• _Aim of the task_
Word-for-word transcription: reproduce all of the data, but not the pictures.

[Dataset entries Boundary: Start]

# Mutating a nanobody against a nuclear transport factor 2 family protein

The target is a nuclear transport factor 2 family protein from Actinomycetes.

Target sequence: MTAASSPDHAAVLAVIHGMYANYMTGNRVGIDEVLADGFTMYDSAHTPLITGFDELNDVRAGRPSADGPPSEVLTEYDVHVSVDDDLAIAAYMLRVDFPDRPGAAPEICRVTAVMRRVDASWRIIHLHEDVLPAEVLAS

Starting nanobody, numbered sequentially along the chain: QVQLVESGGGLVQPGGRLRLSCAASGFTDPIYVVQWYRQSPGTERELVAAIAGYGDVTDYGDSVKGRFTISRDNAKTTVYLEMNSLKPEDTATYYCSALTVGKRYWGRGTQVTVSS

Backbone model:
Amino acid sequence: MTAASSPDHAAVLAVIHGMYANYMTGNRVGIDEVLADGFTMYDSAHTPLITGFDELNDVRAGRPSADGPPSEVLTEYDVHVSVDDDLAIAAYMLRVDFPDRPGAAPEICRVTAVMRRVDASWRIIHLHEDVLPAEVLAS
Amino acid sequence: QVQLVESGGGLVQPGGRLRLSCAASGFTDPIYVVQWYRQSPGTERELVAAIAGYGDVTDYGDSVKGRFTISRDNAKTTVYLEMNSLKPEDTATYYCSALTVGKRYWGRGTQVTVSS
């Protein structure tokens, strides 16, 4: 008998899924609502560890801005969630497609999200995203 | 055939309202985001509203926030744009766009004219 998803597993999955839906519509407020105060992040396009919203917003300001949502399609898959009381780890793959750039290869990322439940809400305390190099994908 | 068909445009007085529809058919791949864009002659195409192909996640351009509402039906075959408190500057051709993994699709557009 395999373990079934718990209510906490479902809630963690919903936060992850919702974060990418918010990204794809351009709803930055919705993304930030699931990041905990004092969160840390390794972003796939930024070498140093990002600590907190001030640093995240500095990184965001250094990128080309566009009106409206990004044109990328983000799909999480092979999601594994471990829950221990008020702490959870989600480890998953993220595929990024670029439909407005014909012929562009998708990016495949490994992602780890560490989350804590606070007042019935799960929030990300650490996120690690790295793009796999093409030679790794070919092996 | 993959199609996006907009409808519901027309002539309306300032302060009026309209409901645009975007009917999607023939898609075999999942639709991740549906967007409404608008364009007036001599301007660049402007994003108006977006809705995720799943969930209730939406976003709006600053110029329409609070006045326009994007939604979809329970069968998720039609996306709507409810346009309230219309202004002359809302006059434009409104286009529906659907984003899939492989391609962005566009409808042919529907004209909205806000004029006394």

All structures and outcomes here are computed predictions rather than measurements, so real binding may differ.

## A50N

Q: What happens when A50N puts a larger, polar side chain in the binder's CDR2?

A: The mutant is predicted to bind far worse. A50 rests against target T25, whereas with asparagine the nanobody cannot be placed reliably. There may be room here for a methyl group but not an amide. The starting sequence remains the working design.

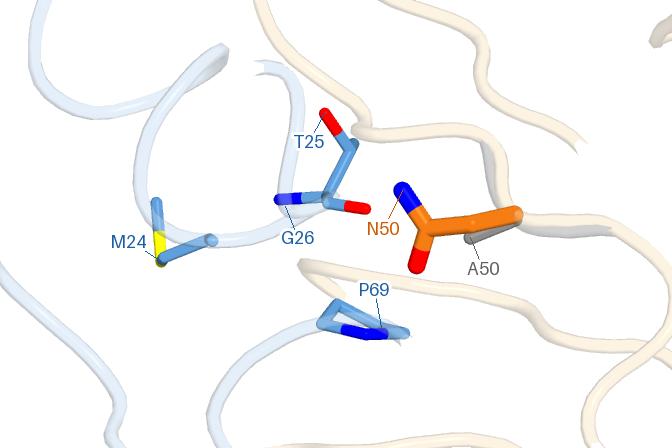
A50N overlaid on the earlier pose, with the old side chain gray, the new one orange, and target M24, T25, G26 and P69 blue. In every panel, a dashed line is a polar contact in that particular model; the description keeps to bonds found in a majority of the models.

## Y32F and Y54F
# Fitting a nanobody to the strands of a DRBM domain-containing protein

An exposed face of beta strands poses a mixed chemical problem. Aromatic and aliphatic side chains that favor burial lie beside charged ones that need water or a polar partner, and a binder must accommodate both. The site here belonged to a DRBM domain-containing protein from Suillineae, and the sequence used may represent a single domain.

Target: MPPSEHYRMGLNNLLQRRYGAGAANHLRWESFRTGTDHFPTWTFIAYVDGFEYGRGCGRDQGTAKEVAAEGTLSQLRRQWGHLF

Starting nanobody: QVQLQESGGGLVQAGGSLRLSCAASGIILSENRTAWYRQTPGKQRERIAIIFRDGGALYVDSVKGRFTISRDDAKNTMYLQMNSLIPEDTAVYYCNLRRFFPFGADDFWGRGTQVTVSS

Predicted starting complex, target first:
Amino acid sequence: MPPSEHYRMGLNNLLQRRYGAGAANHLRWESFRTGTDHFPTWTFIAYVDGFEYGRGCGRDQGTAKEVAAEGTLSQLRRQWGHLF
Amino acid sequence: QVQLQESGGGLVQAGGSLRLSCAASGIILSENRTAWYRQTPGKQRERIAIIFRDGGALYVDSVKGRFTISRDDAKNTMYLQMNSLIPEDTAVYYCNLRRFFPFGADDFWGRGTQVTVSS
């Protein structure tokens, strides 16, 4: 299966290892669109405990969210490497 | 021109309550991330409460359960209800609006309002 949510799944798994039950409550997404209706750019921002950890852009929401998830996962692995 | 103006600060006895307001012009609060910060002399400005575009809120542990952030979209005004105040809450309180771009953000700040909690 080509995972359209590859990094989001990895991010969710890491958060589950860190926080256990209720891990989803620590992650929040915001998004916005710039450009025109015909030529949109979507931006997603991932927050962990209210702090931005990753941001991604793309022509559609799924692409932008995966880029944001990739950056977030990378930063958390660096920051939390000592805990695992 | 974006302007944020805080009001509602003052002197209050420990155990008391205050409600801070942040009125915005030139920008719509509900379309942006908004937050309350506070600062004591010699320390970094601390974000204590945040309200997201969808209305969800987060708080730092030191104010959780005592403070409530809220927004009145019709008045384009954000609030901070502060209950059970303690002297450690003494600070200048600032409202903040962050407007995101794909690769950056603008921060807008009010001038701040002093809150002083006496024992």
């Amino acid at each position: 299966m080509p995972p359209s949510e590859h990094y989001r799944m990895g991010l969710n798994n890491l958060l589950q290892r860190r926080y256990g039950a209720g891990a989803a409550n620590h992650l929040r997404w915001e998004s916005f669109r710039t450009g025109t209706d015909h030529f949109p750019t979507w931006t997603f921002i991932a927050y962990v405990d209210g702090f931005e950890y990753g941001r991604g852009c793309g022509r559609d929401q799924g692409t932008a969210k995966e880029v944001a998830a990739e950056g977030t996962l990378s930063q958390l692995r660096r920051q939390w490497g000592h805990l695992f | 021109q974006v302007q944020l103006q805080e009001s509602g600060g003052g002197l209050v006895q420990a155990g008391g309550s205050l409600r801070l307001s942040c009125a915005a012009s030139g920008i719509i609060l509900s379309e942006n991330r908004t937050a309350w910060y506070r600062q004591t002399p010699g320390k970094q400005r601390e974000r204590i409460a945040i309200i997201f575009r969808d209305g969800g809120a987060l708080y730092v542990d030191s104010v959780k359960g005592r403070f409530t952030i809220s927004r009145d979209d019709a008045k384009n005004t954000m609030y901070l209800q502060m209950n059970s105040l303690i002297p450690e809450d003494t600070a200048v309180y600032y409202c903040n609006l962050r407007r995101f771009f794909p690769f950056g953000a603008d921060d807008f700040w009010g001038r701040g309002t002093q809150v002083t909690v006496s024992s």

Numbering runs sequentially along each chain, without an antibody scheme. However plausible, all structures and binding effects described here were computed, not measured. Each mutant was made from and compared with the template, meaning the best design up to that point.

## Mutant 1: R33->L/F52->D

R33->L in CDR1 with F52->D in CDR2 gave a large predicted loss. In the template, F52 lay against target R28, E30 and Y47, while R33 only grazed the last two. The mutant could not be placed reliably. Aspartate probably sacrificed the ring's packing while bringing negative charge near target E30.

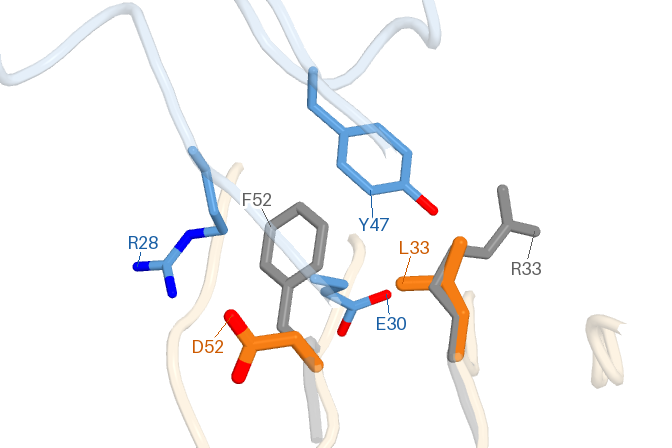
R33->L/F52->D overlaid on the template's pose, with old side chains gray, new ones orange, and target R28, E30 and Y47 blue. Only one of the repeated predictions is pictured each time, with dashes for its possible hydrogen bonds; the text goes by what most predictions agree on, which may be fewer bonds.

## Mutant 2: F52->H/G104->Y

[Dataset entries Boundary: End]

• _Written response_
# Mutating a nanobody against a nuclear transport factor 2 family protein

The target is a nuclear transport factor 2 family protein from Actinomycetes.

Target sequence: MTAASSPDHAAVLAVIHGMYANYMTGNRVGIDEVLADGFTMYDSAHTPLITGFDELNDVRAGRPSADGPPSEVLTEYDVHVSVDDDLAIAAYMLRVDFPDRPGAAPEICRVTAVMRRVDASWRIIHLHEDVLPAEVLAS

Starting nanobody, numbered sequentially along the chain: QVQLVESGGGLVQPGGRLRLSCAASGFTDPIYVVQWYRQSPGTERELVAAIAGYGDVTDYGDSVKGRFTISRDNAKTTVYLEMNSLKPEDTATYYCSALTVGKRYWGRGTQVTVSS

Backbone model:
Amino acid sequence: MTAASSPDHAAVLAVIHGMYANYMTGNRVGIDEVLADGFTMYDSAHTPLITGFDELNDVRAGRPSADGPPSEVLTEYDVHVSVDDDLAIAAYMLRVDFPDRPGAAPEICRVTAVMRRVDASWRIIHLHEDVLPAEVLAS
Amino acid sequence: QVQLVESGGGLVQPGGRLRLSCAASGFTDPIYVVQWYRQSPGTERELVAAIAGYGDVTDYGDSVKGRFTISRDNAKTTVYLEMNSLKPEDTATYYCSALTVGKRYWGRGTQVTVSS
């Protein structure tokens, strides 16, 4: 008998899924609502560890801005969630497609999200995203 | 055939309202985001509203926030744009766009004219 998803597993999955839906519509407020105060992040396009919203917003300001949502399609898959009381780890793959750039290869990322439940809400305390190099994908 | 068909445009007085529809058919791949864009002659195409192909996640351009509402039906075959408190500057051709993994699709557009 395999373990079934718990209510906490479902809630963690919903936060992850919702974060990418918010990204794809351009709803930055919705993304930030699931990041905990004092969160840390390794972003796939930024070498140093990002600590907190001030640093995240500095990184965001250094990128080309566009009106409206990004044109990328983000799909999480092979999601594994471990829950221990008020702490959870989600480890998953993220595929990024670029439909407005014909012929562009998708990016495949490994992602780890560490989350804590606070007042019935799960929030990300650490996120690690790295793009796999093409030679790794070919092996 | 993959199609996006907009409808519901027309002539309306300032302060009026309209409901645009975007009917999607023939898609075999999942639709991740549906967007409404608008364009007036001599301007660049402007994003108006977006809705995720799943969930209730939406976003709006600053110029329409609070006045326009994007939604979809329970069968998720039609996306709507409810346009309230219309202004002359809302006059434009409104286009529906659907984003899939492989391609962005566009409808042919529907004209909205806000004029006394």

All structures and outcomes here are computed predictions rather than measurements, so real binding may differ.

## A50N

Q: What happens when A50N puts a larger, polar side chain in the binder's CDR2?

A: The mutant is predicted to bind far worse. A50 rests against target T25, whereas with asparagine the nanobody cannot be placed reliably. There may be room here for a methyl group but not an amide. The starting sequence remains the working design.

A50N overlaid on the earlier pose, with the old side chain gray, the new one orange, and target M24, T25, G26 and P69 blue. In every panel, a dashed line is a polar contact in that particular model; the description keeps to bonds found in a majority of the models.

## Y32F and Y54F
# Fitting a nanobody to the strands of a DRBM domain-containing protein

An exposed face of beta strands poses a mixed chemical problem. Aromatic and aliphatic side chains that favor burial lie beside charged ones that need water or a polar partner, and a binder must accommodate both. The site here belonged to a DRBM domain-containing protein from Suillineae, and the sequence used may represent a single domain.

Target: MPPSEHYRMGLNNLLQRRYGAGAANHLRWESFRTGTDHFPTWTFIAYVDGFEYGRGCGRDQGTAKEVAAEGTLSQLRRQWGHLF

Starting nanobody: QVQLQESGGGLVQAGGSLRLSCAASGIILSENRTAWYRQTPGKQRERIAIIFRDGGALYVDSVKGRFTISRDDAKNTMYLQMNSLIPEDTAVYYCNLRRFFPFGADDFWGRGTQVTVSS

Predicted starting complex, target first:
Amino acid sequence: MPPSEHYRMGLNNLLQRRYGAGAANHLRWESFRTGTDHFPTWTFIAYVDGFEYGRGCGRDQGTAKEVAAEGTLSQLRRQWGHLF
Amino acid sequence: QVQLQESGGGLVQAGGSLRLSCAASGIILSENRTAWYRQTPGKQRERIAIIFRDGGALYVDSVKGRFTISRDDAKNTMYLQMNSLIPEDTAVYYCNLRRFFPFGADDFWGRGTQVTVSS
């Protein structure tokens, strides 16, 4: 299966290892669109405990969210490497 | 021109309550991330409460359960209800609006309002 949510799944798994039950409550997404209706750019921002950890852009929401998830996962692995 | 103006600060006895307001012009609060910060002399400005575009809120542990952030979209005004105040809450309180771009953000700040909690 080509995972359209590859990094989001990895991010969710890491958060589950860190926080256990209720891990989803620590992650929040915001998004916005710039450009025109015909030529949109979507931006997603991932927050962990209210702090931005990753941001991604793309022509559609799924692409932008995966880029944001990739950056977030990378930063958390660096920051939390000592805990695992 | 974006302007944020805080009001509602003052002197209050420990155990008391205050409600801070942040009125915005030139920008719509509900379309942006908004937050309350506070600062004591010699320390970094601390974000204590945040309200997201969808209305969800987060708080730092030191104010959780005592403070409530809220927004009145019709008045384009954000609030901070502060209950059970303690002297450690003494600070200048600032409202903040962050407007995101794909690769950056603008921060807008009010001038701040002093809150002083006496024992």
């Amino acid at each position: 299966m080509p995972p359209s949510e590859h990094y989001r799944m990895g991010l969710n798994n890491l958060l589950q290892r860190r926080y256990g039950a209720g891990a989803a409550n620590h992650l929040r997404w915001e998004s916005f669109r710039t450009g025109t209706d015909h030529f949109p750019t979507w931006t997603f921002i991932a927050y962990v405990d209210g702090f931005e950890y990753g941001r991604g852009c793309g022509r559609d929401q799924g692409t932008a969210k995966e880029v944001a998830a990739e950056g977030t996962l990378s930063q958390l692995r660096r920051q939390w490497g000592h805990l695992f | 021109q974006v302007q944020l103006q805080e009001s509602g600060g003052g002197l209050v006895q420990a155990g008391g309550s205050l409600r801070l307001s942040c009125a915005a012009s030139g920008i719509i609060l509900s379309e942006n991330r908004t937050a309350w910060y506070r600062q004591t002399p010699g320390k970094q400005r601390e974000r204590i409460a945040i309200i997201f575009r969808d209305g969800g809120a987060l708080y730092v542990d030191s104010v959780k359960g005592r403070f409530t952030i809220s927004r009145d979209d019709a008045k384009n005004t954000m609030y901070l209800q502060m209950n059970s105040l303690i002297p450690e809450d003494t600070a200048v309180y600032y409202c903040n609006l962050r407007r995101f771009f794909p690769f950056g953000a603008d921060d807008f700040w009010g001038r701040g309002t002093q809150v002083t909690v006496s024992s």

Numbering runs sequentially along each chain, without an antibody scheme. However plausible, all structures and binding effects described here were computed, not measured. Each mutant was made from and compared with the template, meaning the best design up to that point.

## Mutant 1: R33->L/F52->D

R33->L in CDR1 with F52->D in CDR2 gave a large predicted loss. In the template, F52 lay against target R28, E30 and Y47, while R33 only grazed the last two. The mutant could not be placed reliably. Aspartate probably sacrificed the ring's packing while bringing negative charge near target E30.

R33->L/F52->D overlaid on the template's pose, with old side chains gray, new ones orange, and target R28, E30 and Y47 blue. Only one of the repeated predictions is pictured each time, with dashes for its possible hydrogen bonds; the text goes by what most predictions agree on, which may be fewer bonds.

## Mutant 2: F52->H/G104->Y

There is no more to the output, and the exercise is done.